● **Task**: Filter the entries for the word "makes". Copy each line in which it occurs.

● **Material for this exercise**:
[Start of section]

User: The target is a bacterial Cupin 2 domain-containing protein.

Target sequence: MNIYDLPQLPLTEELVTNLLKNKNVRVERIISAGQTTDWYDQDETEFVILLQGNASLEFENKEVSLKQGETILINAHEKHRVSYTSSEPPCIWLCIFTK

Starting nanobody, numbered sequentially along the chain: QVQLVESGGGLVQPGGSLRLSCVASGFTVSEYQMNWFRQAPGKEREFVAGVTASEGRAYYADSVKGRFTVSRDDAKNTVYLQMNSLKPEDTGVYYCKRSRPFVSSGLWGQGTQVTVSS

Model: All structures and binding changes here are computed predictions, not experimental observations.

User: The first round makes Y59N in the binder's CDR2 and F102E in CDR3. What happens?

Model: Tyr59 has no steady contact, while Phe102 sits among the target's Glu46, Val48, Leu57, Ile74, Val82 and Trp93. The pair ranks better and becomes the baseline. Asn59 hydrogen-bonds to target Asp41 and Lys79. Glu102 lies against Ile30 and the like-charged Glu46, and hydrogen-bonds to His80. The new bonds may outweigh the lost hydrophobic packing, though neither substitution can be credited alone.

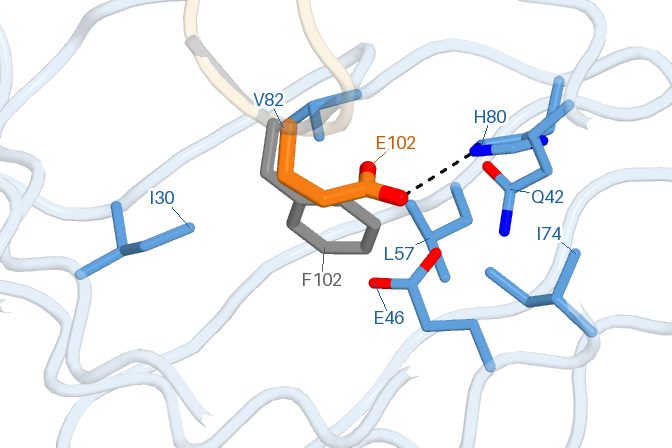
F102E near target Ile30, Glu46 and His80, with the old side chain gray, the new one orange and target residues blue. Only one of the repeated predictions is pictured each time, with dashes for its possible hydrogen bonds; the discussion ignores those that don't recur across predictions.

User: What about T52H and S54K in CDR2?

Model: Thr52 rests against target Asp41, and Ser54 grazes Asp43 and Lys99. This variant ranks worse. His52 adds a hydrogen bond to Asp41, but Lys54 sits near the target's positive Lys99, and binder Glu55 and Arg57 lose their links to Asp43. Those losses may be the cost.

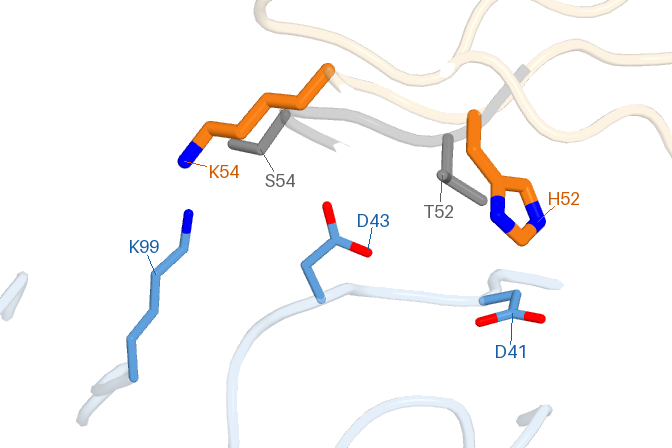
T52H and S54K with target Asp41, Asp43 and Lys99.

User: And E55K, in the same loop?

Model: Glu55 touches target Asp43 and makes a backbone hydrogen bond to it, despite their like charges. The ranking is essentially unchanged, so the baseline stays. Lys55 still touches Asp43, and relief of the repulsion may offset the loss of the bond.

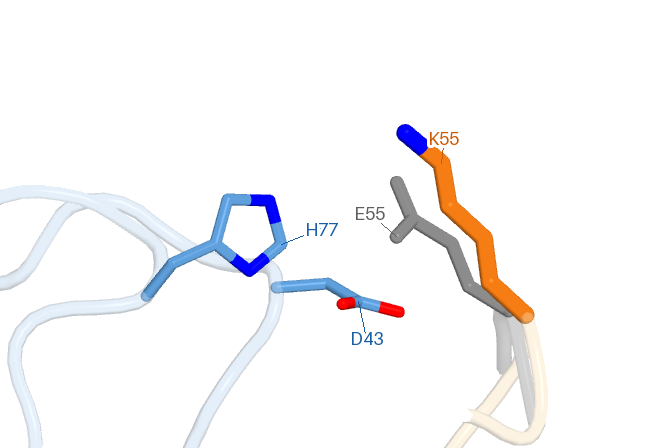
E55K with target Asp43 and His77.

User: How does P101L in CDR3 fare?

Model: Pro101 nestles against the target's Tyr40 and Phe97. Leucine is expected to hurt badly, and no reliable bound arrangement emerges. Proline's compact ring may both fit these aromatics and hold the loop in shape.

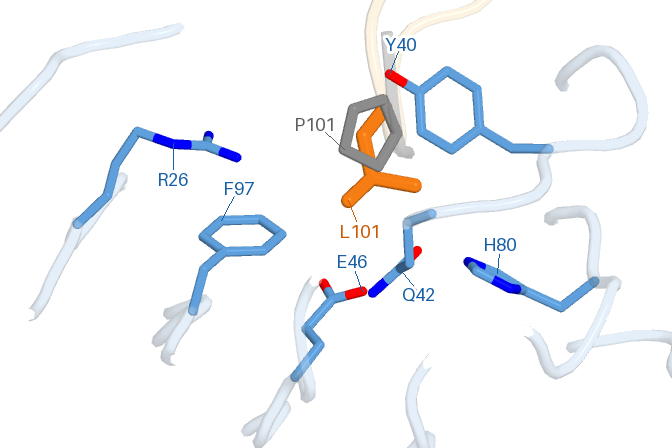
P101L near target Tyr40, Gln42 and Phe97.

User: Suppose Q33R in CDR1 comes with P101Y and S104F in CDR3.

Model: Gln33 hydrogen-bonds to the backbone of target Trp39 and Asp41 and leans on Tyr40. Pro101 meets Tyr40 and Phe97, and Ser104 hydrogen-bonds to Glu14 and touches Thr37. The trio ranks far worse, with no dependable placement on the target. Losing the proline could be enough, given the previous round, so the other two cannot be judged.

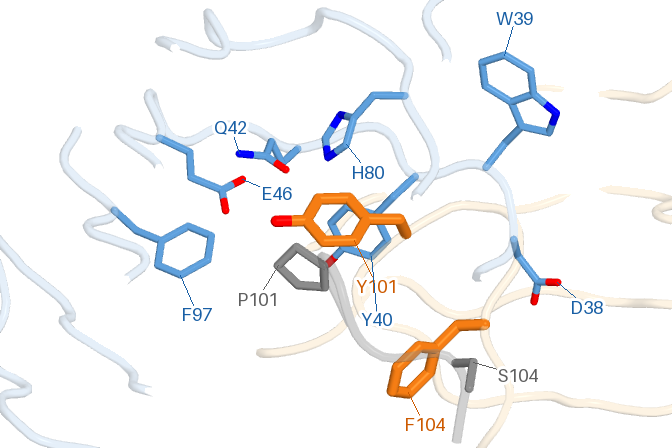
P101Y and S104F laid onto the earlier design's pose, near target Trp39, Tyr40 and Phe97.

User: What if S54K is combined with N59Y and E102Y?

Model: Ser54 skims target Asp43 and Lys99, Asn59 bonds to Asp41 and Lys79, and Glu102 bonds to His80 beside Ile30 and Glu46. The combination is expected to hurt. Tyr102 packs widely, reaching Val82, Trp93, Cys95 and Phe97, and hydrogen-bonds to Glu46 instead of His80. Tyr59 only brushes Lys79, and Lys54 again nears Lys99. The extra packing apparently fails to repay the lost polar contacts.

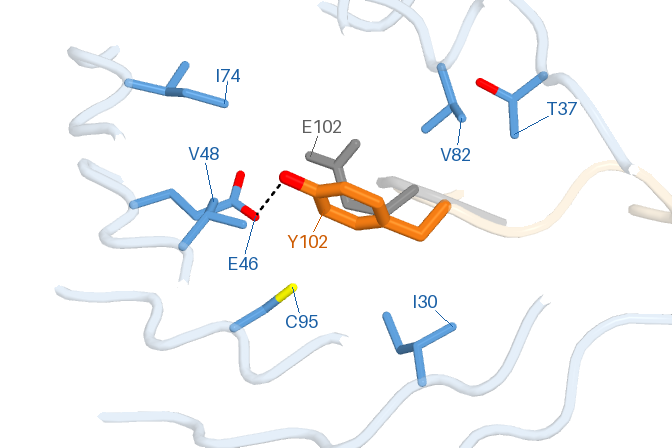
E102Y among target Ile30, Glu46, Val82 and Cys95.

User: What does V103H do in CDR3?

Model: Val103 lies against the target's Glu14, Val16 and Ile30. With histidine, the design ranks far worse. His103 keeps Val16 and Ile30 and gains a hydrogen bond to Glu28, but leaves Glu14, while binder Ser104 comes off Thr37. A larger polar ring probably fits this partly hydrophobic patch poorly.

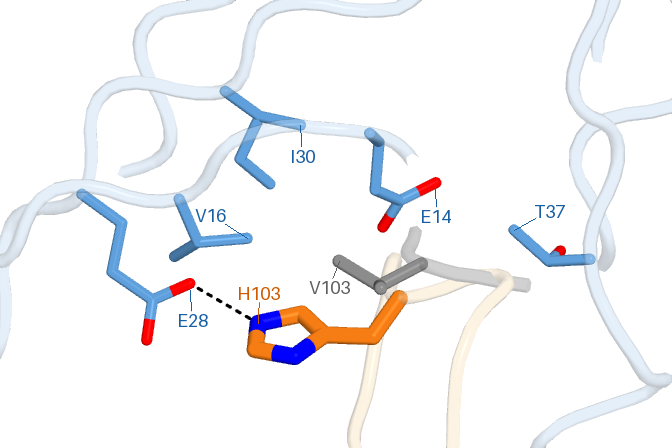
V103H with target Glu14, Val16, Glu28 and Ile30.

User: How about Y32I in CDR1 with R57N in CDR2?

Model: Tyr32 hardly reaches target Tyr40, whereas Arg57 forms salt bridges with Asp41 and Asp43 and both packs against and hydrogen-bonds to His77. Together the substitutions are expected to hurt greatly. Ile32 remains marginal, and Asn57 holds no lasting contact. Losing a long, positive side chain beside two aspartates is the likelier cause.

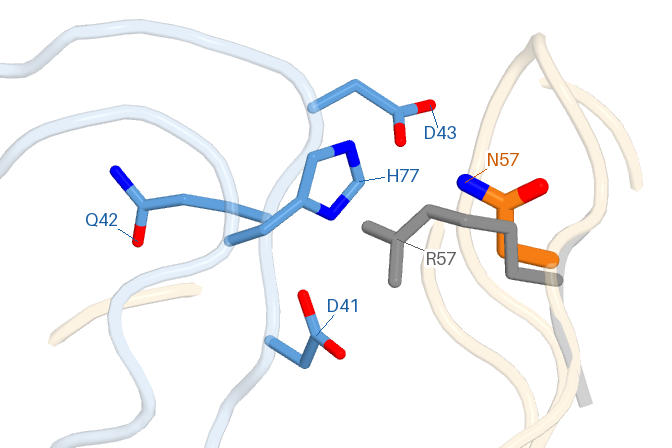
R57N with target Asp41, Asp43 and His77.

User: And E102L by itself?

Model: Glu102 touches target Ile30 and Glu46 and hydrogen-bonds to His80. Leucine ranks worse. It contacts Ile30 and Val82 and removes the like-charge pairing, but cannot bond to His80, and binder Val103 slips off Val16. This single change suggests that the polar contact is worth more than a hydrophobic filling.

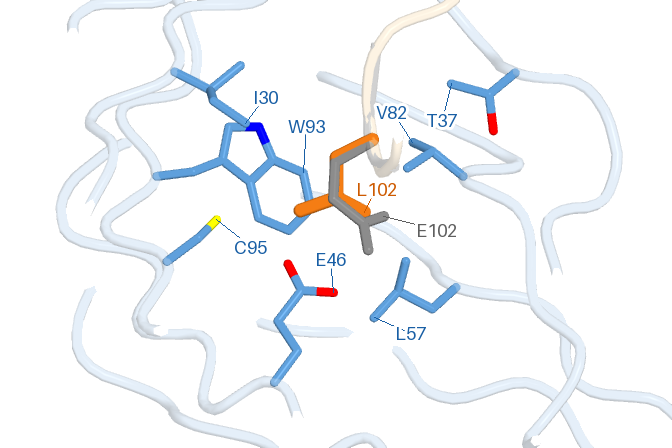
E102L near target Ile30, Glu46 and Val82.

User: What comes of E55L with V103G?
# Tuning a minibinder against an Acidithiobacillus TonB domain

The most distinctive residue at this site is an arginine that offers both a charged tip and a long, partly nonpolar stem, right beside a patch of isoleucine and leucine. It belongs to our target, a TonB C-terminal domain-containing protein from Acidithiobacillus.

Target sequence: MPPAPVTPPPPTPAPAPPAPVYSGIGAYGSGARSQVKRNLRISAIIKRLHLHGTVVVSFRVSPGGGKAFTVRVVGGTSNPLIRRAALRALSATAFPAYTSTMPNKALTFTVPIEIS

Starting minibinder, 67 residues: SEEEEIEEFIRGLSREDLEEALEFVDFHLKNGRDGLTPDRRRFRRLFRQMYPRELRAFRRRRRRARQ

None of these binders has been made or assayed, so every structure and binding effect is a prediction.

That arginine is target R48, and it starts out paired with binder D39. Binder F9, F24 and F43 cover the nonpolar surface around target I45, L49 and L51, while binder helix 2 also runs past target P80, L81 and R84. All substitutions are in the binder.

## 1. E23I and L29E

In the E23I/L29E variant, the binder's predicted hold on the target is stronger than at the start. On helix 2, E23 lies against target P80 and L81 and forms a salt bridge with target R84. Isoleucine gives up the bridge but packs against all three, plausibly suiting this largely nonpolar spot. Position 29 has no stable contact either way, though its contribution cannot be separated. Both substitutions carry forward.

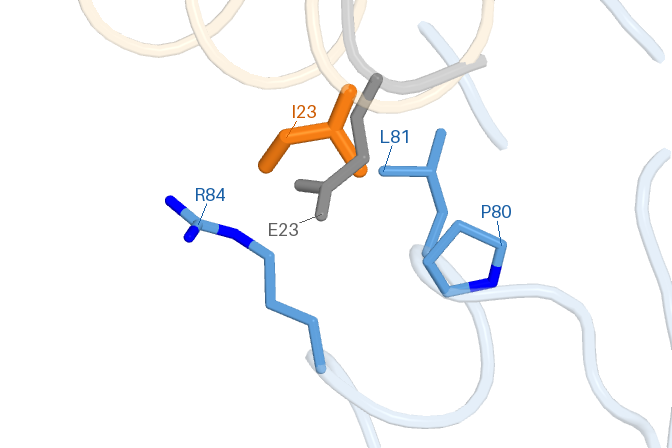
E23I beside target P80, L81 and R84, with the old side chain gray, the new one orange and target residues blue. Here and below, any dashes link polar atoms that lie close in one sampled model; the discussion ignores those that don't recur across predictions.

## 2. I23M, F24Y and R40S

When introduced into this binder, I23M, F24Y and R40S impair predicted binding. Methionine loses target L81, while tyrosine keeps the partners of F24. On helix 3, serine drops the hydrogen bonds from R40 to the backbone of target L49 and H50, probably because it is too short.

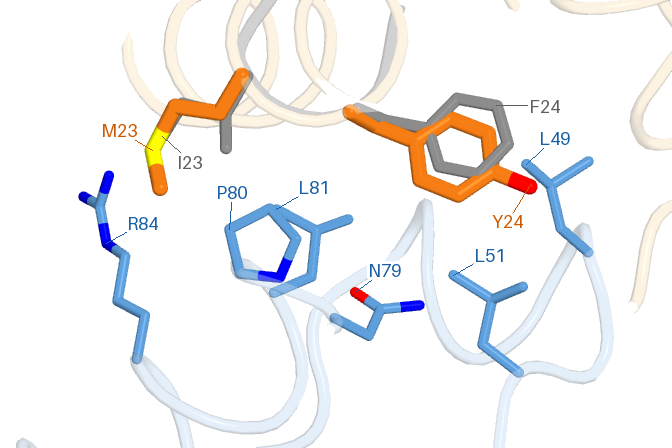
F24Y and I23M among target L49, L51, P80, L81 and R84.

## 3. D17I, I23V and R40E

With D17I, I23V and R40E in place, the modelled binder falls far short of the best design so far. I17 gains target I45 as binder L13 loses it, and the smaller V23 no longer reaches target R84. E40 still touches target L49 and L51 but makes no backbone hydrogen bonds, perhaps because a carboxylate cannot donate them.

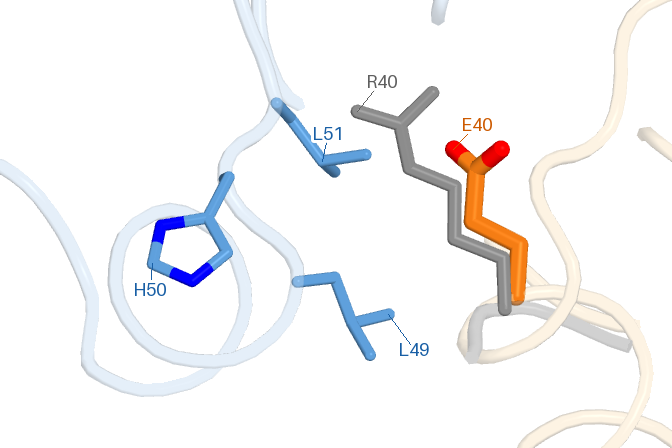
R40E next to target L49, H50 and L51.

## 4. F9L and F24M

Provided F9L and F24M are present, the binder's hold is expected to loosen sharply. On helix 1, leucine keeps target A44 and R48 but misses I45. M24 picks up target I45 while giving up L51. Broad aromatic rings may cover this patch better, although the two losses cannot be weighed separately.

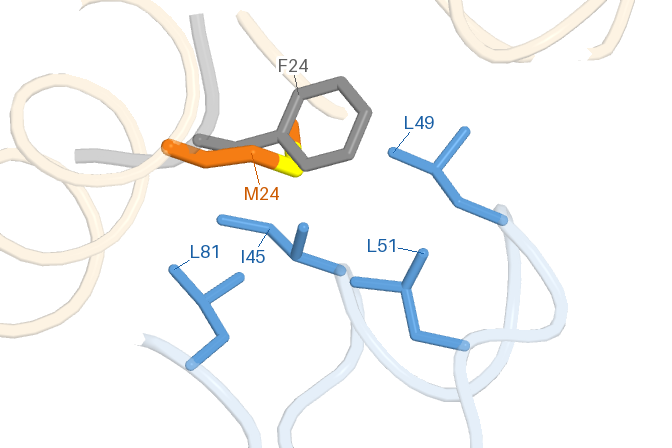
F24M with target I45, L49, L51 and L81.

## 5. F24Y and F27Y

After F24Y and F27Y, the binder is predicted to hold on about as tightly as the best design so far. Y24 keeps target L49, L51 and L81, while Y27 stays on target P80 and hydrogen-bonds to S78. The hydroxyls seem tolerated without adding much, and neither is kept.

[End of section]

● **Response to the exercise**:
User: The first round makes Y59N in the binder's CDR2 and F102E in CDR3. What happens?
Model: Glu55 touches target Asp43 and makes a backbone hydrogen bond to it, despite their like charges. The ranking is essentially unchanged, so the baseline stays. Lys55 still touches Asp43, and relief of the repulsion may offset the loss of the bond.
With D17I, I23V and R40E in place, the modelled binder falls far short of the best design so far. I17 gains target I45 as binder L13 loses it, and the smaller V23 no longer reaches target R84. E40 still touches target L49 and L51 but makes no backbone hydrogen bonds, perhaps because a carboxylate cannot donate them.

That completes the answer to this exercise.